EXERCISE INSTRUCTIONS
Once you find the line with "Expert: The predicted effect is negative." in the entries below, return exactly every line from it through the line with "User: And Leu53→Thr?".
------
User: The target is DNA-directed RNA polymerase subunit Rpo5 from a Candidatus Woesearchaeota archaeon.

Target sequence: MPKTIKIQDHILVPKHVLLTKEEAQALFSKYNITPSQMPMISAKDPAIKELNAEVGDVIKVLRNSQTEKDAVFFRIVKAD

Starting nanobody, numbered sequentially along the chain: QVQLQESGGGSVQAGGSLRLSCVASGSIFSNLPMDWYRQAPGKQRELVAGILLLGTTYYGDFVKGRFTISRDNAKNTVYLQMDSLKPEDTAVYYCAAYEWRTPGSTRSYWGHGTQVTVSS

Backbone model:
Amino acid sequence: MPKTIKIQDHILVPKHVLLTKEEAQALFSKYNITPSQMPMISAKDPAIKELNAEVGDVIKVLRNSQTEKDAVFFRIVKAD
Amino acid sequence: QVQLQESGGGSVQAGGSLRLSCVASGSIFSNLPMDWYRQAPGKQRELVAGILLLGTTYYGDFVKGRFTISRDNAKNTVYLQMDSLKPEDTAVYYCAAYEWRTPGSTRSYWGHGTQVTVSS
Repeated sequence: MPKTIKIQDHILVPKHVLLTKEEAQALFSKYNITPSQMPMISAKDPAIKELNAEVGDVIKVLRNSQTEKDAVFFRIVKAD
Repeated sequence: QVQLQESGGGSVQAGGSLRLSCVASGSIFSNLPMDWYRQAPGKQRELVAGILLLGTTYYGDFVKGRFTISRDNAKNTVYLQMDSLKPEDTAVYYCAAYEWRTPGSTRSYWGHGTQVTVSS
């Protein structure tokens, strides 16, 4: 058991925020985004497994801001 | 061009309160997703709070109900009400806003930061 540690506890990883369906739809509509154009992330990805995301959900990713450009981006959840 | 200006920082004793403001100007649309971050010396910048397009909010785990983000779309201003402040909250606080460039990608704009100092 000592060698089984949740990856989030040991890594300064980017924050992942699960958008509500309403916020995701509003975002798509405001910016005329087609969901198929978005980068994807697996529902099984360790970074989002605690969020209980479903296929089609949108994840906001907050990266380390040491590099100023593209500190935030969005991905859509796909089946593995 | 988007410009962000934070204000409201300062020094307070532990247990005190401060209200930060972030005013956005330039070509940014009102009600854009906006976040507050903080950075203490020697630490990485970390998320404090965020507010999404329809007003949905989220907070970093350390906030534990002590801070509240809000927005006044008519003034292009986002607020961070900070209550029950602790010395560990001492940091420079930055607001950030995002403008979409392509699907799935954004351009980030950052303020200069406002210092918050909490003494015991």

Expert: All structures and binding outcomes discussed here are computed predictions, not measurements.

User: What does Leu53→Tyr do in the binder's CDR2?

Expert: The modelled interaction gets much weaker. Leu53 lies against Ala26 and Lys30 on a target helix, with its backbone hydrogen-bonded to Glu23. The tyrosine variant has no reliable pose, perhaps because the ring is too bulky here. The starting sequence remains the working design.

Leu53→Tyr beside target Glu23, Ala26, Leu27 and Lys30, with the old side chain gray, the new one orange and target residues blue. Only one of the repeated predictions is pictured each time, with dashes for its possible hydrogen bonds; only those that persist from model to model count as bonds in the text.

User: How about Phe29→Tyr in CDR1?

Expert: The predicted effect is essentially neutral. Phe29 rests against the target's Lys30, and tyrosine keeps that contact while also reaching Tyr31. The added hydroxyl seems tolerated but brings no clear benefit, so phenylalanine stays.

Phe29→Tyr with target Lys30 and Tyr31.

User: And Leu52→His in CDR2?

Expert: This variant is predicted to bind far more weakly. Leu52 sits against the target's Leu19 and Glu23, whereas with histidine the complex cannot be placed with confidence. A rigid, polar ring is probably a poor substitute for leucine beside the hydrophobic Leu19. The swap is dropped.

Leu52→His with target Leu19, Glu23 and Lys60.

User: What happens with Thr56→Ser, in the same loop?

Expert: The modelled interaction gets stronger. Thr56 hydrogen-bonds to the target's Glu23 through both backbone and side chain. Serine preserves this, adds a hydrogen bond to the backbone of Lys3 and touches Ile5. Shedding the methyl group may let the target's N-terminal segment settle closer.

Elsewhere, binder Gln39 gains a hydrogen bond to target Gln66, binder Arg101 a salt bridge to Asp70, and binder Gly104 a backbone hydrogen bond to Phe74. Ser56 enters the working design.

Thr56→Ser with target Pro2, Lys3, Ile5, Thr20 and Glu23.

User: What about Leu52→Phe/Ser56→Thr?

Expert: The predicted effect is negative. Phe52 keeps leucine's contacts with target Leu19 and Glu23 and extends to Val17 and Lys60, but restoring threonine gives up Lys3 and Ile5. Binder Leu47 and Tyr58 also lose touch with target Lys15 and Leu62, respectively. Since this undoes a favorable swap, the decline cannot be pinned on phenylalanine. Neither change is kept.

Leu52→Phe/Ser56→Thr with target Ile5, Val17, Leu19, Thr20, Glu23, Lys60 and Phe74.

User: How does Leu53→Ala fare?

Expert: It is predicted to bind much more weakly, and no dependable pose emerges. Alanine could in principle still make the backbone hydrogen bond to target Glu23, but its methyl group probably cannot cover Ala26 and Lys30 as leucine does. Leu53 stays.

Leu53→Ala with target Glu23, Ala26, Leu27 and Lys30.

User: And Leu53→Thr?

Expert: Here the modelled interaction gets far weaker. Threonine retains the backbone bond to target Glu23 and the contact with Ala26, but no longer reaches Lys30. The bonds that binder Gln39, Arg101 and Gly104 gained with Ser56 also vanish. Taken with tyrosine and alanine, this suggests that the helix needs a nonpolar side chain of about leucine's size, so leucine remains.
------
WRITTEN REPLY
Expert: The predicted effect is negative. Phe52 keeps leucine's contacts with target Leu19 and Glu23 and extends to Val17 and Lys60, but restoring threonine gives up Lys3 and Ile5. Binder Leu47 and Tyr58 also lose touch with target Lys15 and Leu62, respectively. Since this undoes a favorable swap, the decline cannot be pinned on phenylalanine. Neither change is kept.

Leu52→Phe/Ser56→Thr with target Ile5, Val17, Leu19, Thr20, Glu23, Lys60 and Phe74.

User: How does Leu53→Ala fare?

Expert: It is predicted to bind much more weakly, and no dependable pose emerges. Alanine could in principle still make the backbone hydrogen bond to target Glu23, but its methyl group probably cannot cover Ala26 and Lys30 as leucine does. Leu53 stays.

Leu53→Ala with target Glu23, Ala26, Leu27 and Lys30.

User: And Leu53→Thr?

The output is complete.